The problem » Could you copy out all of the records below exactly, leaving out every picture?

*** Opening of Data for this exercise ***

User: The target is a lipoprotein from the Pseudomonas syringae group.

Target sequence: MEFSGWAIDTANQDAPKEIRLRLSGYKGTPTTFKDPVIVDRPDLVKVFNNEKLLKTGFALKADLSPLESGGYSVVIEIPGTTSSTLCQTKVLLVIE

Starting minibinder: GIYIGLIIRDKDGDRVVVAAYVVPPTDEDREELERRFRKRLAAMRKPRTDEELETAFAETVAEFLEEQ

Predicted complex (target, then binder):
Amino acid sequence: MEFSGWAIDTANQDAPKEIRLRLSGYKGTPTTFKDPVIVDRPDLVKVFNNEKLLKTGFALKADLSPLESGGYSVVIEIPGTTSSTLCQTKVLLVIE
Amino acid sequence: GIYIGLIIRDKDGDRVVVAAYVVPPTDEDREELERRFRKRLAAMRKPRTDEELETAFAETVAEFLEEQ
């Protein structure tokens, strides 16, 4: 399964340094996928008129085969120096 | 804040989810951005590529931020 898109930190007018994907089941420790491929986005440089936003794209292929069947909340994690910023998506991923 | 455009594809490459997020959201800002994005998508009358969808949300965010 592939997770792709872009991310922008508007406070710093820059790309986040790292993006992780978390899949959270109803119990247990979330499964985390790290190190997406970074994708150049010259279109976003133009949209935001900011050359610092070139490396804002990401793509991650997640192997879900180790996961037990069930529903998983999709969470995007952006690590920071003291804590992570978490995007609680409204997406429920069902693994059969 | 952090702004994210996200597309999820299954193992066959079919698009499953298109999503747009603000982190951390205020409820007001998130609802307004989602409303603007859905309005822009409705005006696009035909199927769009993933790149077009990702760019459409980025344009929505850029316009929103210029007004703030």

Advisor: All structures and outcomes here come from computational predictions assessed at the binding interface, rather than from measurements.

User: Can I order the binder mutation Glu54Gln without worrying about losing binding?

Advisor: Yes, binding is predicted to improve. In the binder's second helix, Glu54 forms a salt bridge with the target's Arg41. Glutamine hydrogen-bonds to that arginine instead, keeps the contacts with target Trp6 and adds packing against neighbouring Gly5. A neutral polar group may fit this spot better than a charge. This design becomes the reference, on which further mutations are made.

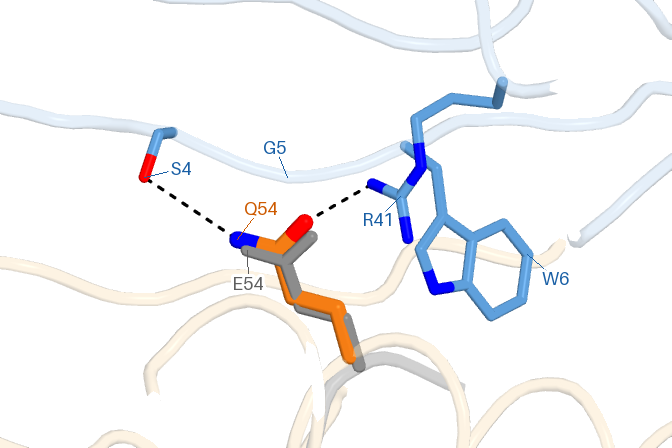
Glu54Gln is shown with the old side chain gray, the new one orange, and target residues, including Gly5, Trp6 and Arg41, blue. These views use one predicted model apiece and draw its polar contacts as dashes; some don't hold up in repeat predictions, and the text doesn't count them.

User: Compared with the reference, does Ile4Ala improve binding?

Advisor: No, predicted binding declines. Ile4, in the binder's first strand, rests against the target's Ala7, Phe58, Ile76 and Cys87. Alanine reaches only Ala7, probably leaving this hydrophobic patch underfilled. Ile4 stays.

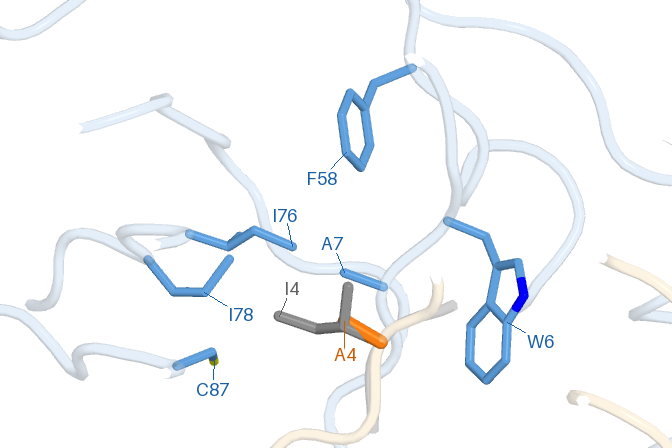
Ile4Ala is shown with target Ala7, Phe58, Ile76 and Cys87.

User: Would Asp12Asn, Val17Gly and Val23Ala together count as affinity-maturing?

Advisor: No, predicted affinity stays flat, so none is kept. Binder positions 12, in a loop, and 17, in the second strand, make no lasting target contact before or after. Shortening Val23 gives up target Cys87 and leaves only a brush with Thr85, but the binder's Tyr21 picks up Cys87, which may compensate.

*** Close of Data for this exercise ***

Answer box »
User: The target is a lipoprotein from the Pseudomonas syringae group.

Target sequence: MEFSGWAIDTANQDAPKEIRLRLSGYKGTPTTFKDPVIVDRPDLVKVFNNEKLLKTGFALKADLSPLESGGYSVVIEIPGTTSSTLCQTKVLLVIE

Starting minibinder: GIYIGLIIRDKDGDRVVVAAYVVPPTDEDREELERRFRKRLAAMRKPRTDEELETAFAETVAEFLEEQ

Predicted complex (target, then binder):
Amino acid sequence: MEFSGWAIDTANQDAPKEIRLRLSGYKGTPTTFKDPVIVDRPDLVKVFNNEKLLKTGFALKADLSPLESGGYSVVIEIPGTTSSTLCQTKVLLVIE
Amino acid sequence: GIYIGLIIRDKDGDRVVVAAYVVPPTDEDREELERRFRKRLAAMRKPRTDEELETAFAETVAEFLEEQ
């Protein structure tokens, strides 16, 4: 399964340094996928008129085969120096 | 804040989810951005590529931020 898109930190007018994907089941420790491929986005440089936003794209292929069947909340994690910023998506991923 | 455009594809490459997020959201800002994005998508009358969808949300965010 592939997770792709872009991310922008508007406070710093820059790309986040790292993006992780978390899949959270109803119990247990979330499964985390790290190190997406970074994708150049010259279109976003133009949209935001900011050359610092070139490396804002990401793509991650997640192997879900180790996961037990069930529903998983999709969470995007952006690590920071003291804590992570978490995007609680409204997406429920069902693994059969 | 952090702004994210996200597309999820299954193992066959079919698009499953298109999503747009603000982190951390205020409820007001998130609802307004989602409303603007859905309005822009409705005006696009035909199927769009993933790149077009990702760019459409980025344009929505850029316009929103210029007004703030």

Advisor: All structures and outcomes here come from computational predictions assessed at the binding interface, rather than from measurements.

User: Can I order the binder mutation Glu54Gln without worrying about losing binding?

Advisor: Yes, binding is predicted to improve. In the binder's second helix, Glu54 forms a salt bridge with the target's Arg41. Glutamine hydrogen-bonds to that arginine instead, keeps the contacts with target Trp6 and adds packing against neighbouring Gly5. A neutral polar group may fit this spot better than a charge. This design becomes the reference, on which further mutations are made.

Glu54Gln is shown with the old side chain gray, the new one orange, and target residues, including Gly5, Trp6 and Arg41, blue. These views use one predicted model apiece and draw its polar contacts as dashes; some don't hold up in repeat predictions, and the text doesn't count them.

User: Compared with the reference, does Ile4Ala improve binding?

Advisor: No, predicted binding declines. Ile4, in the binder's first strand, rests against the target's Ala7, Phe58, Ile76 and Cys87. Alanine reaches only Ala7, probably leaving this hydrophobic patch underfilled. Ile4 stays.

Ile4Ala is shown with target Ala7, Phe58, Ile76 and Cys87.

User: Would Asp12Asn, Val17Gly and Val23Ala together count as affinity-maturing?

Advisor: No, predicted affinity stays flat, so none is kept. Binder positions 12, in a loop, and 17, in the second strand, make no lasting target contact before or after. Shortening Val23 gives up target Cys87 and leaves only a brush with Thr85, but the binder's Tyr21 picks up Cys87, which may compensate.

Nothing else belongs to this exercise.